• [Work to be completed]: When you reach the line containing "F59M/P63N with target", start transcribing exactly and continue through the last line of the data, skipping every picture.

[Source data]
****************************************

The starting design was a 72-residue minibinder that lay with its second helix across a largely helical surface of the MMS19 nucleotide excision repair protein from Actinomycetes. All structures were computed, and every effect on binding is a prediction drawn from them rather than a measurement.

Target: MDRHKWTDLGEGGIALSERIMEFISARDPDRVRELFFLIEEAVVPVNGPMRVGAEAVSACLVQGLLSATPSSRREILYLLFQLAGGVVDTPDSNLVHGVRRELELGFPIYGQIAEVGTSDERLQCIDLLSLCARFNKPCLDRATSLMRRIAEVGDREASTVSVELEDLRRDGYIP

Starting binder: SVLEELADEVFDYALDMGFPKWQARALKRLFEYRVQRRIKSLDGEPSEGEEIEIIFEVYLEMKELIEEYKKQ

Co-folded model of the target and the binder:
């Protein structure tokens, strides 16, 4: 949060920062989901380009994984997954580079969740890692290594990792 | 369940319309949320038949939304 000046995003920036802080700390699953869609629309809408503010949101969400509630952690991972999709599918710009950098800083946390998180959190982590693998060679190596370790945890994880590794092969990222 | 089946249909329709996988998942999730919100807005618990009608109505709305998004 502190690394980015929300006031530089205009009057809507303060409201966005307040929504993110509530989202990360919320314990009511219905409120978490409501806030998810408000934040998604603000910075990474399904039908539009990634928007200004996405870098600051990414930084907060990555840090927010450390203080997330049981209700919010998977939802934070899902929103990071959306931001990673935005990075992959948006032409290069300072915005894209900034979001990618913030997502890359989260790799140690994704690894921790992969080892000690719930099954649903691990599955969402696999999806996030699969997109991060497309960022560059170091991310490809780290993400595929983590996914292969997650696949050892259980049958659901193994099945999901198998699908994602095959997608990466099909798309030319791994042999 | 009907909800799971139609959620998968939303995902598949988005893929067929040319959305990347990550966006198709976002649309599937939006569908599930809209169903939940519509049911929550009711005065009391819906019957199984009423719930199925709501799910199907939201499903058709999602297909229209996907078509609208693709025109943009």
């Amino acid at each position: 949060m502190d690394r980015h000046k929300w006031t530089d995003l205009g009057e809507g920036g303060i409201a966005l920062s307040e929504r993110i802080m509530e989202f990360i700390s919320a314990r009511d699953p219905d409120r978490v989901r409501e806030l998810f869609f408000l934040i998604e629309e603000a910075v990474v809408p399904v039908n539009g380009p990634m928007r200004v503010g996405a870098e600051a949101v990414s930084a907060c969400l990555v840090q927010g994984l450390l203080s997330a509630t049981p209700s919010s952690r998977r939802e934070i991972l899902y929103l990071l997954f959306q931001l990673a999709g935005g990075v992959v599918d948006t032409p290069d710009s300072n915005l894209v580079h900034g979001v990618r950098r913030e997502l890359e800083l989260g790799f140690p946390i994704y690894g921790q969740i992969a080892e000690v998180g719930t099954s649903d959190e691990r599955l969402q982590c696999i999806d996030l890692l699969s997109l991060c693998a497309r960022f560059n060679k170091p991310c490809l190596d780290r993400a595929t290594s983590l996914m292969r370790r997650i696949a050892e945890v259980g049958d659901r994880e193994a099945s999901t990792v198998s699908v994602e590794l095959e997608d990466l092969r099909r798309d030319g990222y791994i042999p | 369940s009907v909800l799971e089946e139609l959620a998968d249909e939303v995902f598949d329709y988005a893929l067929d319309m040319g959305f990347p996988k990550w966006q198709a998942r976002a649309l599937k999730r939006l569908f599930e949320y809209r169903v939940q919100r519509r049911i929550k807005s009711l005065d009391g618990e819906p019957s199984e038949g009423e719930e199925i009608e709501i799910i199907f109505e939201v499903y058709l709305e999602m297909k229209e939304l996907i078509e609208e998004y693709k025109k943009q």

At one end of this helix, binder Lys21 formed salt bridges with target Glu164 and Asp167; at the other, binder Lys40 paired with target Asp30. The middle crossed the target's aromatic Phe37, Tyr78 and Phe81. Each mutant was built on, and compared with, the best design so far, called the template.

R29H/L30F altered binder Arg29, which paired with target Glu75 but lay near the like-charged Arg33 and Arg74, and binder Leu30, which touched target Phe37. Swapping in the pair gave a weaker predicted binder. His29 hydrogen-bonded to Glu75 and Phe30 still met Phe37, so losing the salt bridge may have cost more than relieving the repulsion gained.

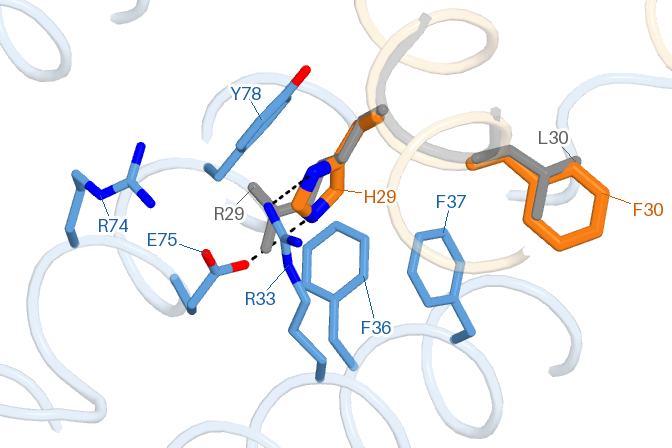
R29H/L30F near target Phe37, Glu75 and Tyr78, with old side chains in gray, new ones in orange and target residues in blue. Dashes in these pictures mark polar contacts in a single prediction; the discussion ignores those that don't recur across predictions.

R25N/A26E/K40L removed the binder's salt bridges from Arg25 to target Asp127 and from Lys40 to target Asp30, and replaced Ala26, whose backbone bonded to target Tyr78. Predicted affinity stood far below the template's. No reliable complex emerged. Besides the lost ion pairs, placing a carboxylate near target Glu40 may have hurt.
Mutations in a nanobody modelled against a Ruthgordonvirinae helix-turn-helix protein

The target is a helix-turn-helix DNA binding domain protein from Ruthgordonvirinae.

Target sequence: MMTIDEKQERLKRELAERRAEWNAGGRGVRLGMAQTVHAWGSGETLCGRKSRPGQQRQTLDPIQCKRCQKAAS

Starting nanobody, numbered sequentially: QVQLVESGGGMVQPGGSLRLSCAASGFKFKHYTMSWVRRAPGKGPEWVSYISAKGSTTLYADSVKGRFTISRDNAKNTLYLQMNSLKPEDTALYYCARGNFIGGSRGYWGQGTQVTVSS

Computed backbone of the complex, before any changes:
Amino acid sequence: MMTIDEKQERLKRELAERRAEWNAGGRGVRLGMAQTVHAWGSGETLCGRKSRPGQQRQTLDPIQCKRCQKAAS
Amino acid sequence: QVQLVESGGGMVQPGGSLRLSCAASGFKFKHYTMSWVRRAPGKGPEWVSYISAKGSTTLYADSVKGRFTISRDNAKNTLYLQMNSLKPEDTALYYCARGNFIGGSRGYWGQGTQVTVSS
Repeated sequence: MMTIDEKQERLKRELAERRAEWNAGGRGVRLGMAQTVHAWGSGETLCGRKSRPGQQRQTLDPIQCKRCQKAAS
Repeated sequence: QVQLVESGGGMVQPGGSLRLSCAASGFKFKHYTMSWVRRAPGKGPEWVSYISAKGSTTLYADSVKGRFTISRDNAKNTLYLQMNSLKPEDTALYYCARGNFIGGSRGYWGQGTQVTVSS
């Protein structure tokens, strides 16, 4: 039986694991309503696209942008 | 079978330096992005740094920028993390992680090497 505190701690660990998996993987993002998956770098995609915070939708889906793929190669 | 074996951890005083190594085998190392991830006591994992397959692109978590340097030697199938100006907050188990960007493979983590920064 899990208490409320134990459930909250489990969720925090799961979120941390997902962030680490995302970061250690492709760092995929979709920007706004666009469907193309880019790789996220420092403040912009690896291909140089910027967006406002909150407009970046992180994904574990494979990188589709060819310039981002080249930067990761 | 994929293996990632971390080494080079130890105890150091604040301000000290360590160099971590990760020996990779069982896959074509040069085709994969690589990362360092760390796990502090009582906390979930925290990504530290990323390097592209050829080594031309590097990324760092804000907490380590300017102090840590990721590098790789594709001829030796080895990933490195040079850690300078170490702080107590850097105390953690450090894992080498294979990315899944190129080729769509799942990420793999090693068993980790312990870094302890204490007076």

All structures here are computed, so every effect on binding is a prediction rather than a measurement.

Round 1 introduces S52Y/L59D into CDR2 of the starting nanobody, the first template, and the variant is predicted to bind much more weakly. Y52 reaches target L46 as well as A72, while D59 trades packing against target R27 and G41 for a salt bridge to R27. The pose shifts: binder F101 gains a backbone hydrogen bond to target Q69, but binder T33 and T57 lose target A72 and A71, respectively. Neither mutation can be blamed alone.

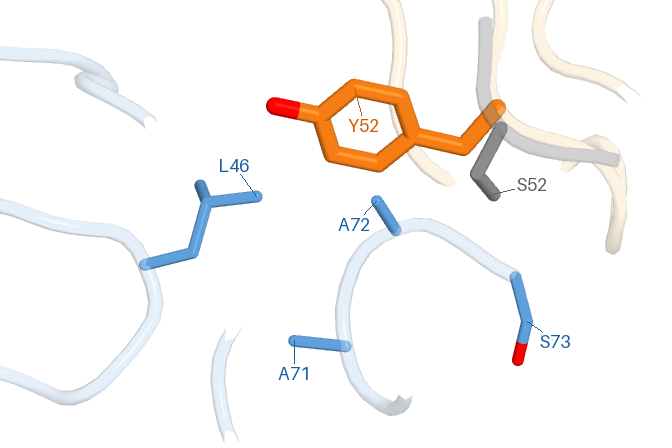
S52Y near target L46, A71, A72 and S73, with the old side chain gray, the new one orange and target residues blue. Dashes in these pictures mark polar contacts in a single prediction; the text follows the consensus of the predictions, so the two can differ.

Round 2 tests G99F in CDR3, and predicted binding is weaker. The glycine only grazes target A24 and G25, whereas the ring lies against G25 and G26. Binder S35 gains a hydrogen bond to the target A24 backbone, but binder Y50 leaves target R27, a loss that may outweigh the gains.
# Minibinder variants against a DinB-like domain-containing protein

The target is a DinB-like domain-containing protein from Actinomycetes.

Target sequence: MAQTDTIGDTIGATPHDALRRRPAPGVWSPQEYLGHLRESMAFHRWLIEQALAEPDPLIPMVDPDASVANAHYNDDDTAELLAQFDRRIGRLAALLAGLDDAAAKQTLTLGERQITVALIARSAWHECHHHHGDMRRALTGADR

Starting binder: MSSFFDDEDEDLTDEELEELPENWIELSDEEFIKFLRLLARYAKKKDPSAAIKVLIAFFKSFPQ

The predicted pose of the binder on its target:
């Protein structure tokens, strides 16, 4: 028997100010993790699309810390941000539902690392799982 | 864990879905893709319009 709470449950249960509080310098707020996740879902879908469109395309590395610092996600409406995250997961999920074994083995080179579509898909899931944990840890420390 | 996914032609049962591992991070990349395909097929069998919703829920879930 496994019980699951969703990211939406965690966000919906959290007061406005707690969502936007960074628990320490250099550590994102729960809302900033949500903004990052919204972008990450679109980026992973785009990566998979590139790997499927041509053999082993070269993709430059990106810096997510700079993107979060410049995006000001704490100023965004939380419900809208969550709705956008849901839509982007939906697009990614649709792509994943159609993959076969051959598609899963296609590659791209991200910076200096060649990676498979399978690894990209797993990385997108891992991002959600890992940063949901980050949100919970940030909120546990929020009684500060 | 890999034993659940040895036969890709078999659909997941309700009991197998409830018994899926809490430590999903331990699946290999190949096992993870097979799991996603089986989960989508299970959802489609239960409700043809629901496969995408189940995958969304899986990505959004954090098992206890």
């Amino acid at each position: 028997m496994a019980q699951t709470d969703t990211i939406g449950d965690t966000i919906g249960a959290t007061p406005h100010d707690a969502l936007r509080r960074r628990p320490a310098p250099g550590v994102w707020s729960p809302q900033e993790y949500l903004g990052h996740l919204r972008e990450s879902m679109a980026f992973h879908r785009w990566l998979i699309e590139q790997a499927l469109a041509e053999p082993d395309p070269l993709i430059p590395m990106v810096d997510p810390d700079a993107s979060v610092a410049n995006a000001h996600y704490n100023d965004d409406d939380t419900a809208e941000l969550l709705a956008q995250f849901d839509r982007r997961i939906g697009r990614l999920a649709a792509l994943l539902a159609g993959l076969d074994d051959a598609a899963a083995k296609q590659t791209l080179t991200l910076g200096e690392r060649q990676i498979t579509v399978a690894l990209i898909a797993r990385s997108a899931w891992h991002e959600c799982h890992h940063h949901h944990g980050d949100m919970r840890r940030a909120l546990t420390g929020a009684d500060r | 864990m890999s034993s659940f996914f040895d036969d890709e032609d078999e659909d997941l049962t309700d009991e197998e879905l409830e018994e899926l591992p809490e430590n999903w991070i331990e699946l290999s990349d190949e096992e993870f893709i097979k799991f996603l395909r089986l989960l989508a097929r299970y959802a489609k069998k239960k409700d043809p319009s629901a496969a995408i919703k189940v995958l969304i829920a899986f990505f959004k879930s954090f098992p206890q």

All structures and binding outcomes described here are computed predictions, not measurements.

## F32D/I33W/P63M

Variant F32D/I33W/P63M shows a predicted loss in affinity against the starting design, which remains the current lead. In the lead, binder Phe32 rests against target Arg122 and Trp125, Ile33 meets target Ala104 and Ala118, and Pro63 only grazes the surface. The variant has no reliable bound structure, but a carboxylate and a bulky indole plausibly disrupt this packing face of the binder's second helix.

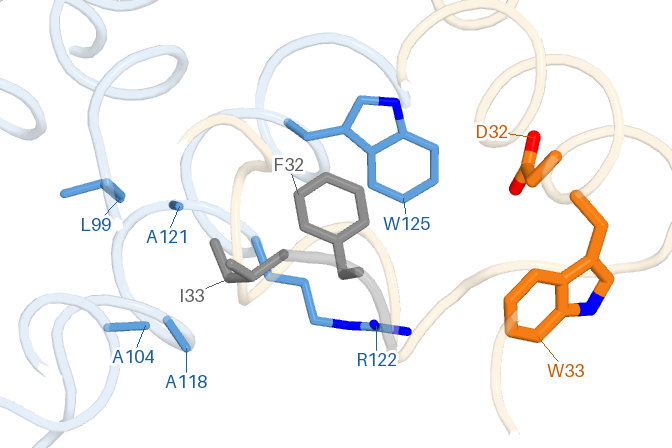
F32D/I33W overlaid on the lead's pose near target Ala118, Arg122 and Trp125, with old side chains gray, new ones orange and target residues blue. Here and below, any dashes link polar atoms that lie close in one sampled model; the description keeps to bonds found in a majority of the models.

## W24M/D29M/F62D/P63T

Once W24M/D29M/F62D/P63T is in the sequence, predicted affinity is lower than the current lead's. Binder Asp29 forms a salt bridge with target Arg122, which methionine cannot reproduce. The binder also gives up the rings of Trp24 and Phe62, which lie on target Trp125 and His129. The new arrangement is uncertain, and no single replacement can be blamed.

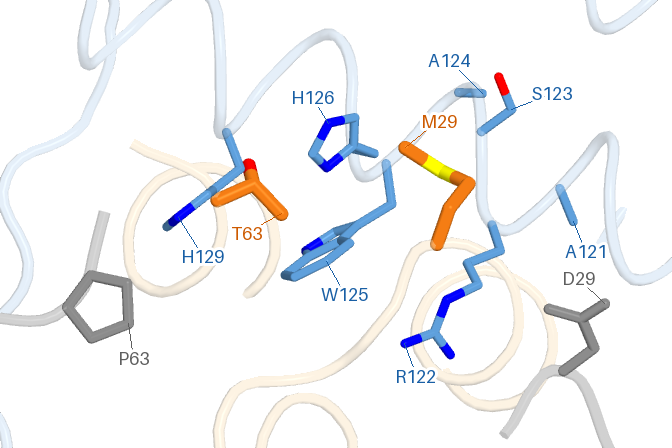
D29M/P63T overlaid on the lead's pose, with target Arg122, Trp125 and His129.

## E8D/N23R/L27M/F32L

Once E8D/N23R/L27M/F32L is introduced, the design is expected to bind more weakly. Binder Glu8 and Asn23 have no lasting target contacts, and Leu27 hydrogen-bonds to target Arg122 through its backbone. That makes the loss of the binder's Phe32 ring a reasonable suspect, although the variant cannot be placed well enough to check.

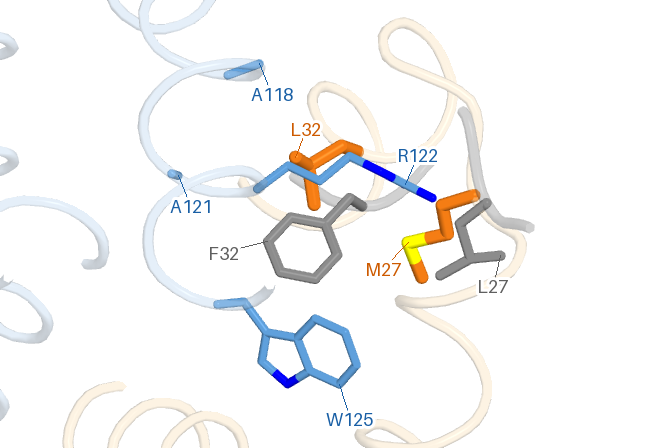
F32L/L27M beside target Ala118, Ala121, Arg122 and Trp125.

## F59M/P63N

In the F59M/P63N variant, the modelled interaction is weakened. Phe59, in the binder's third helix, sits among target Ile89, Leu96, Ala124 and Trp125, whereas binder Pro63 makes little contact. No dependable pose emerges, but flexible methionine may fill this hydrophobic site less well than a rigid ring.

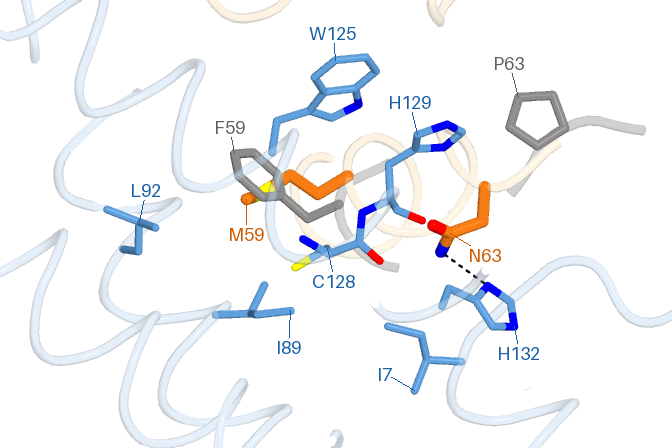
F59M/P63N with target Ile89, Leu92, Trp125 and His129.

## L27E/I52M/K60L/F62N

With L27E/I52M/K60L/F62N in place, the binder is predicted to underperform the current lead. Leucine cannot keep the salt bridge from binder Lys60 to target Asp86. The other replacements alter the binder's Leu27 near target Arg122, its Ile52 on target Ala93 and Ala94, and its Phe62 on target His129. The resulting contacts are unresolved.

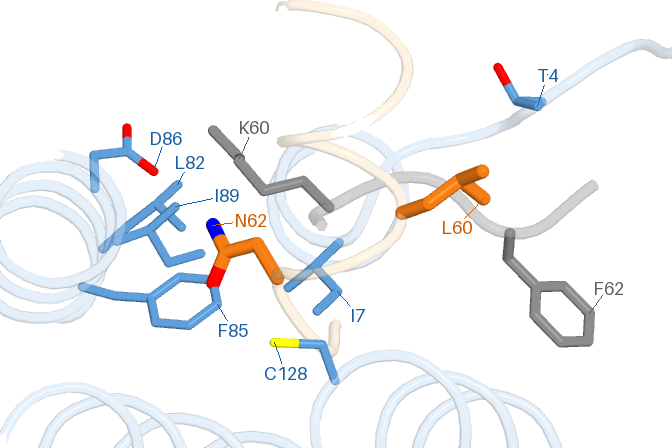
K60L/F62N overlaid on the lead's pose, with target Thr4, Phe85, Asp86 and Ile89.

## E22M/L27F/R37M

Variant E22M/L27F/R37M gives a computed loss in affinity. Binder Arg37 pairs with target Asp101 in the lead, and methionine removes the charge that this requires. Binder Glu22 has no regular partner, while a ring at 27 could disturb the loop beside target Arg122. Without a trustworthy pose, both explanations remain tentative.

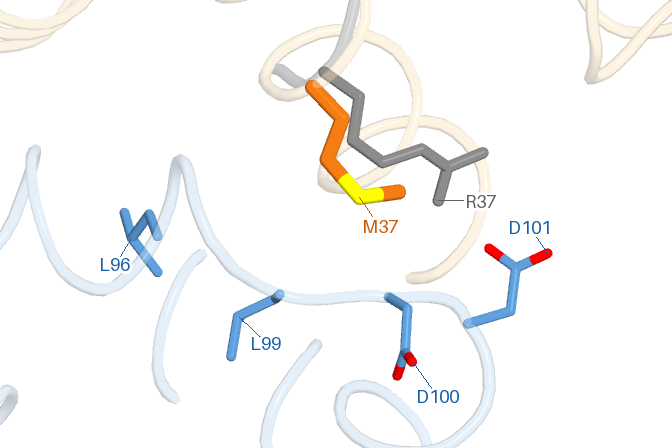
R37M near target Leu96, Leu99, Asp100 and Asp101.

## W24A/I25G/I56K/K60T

****************************************

• [Result of this exercise]:
F59M/P63N with target Ile89, Leu92, Trp125 and His129.

## L27E/I52M/K60L/F62N

With L27E/I52M/K60L/F62N in place, the binder is predicted to underperform the current lead. Leucine cannot keep the salt bridge from binder Lys60 to target Asp86. The other replacements alter the binder's Leu27 near target Arg122, its Ile52 on target Ala93 and Ala94, and its Phe62 on target His129. The resulting contacts are unresolved.

K60L/F62N overlaid on the lead's pose, with target Thr4, Phe85, Asp86 and Ile89.

## E22M/L27F/R37M

Variant E22M/L27F/R37M gives a computed loss in affinity. Binder Arg37 pairs with target Asp101 in the lead, and methionine removes the charge that this requires. Binder Glu22 has no regular partner, while a ring at 27 could disturb the loop beside target Arg122. Without a trustworthy pose, both explanations remain tentative.

R37M near target Leu96, Leu99, Asp100 and Asp101.

## W24A/I25G/I56K/K60T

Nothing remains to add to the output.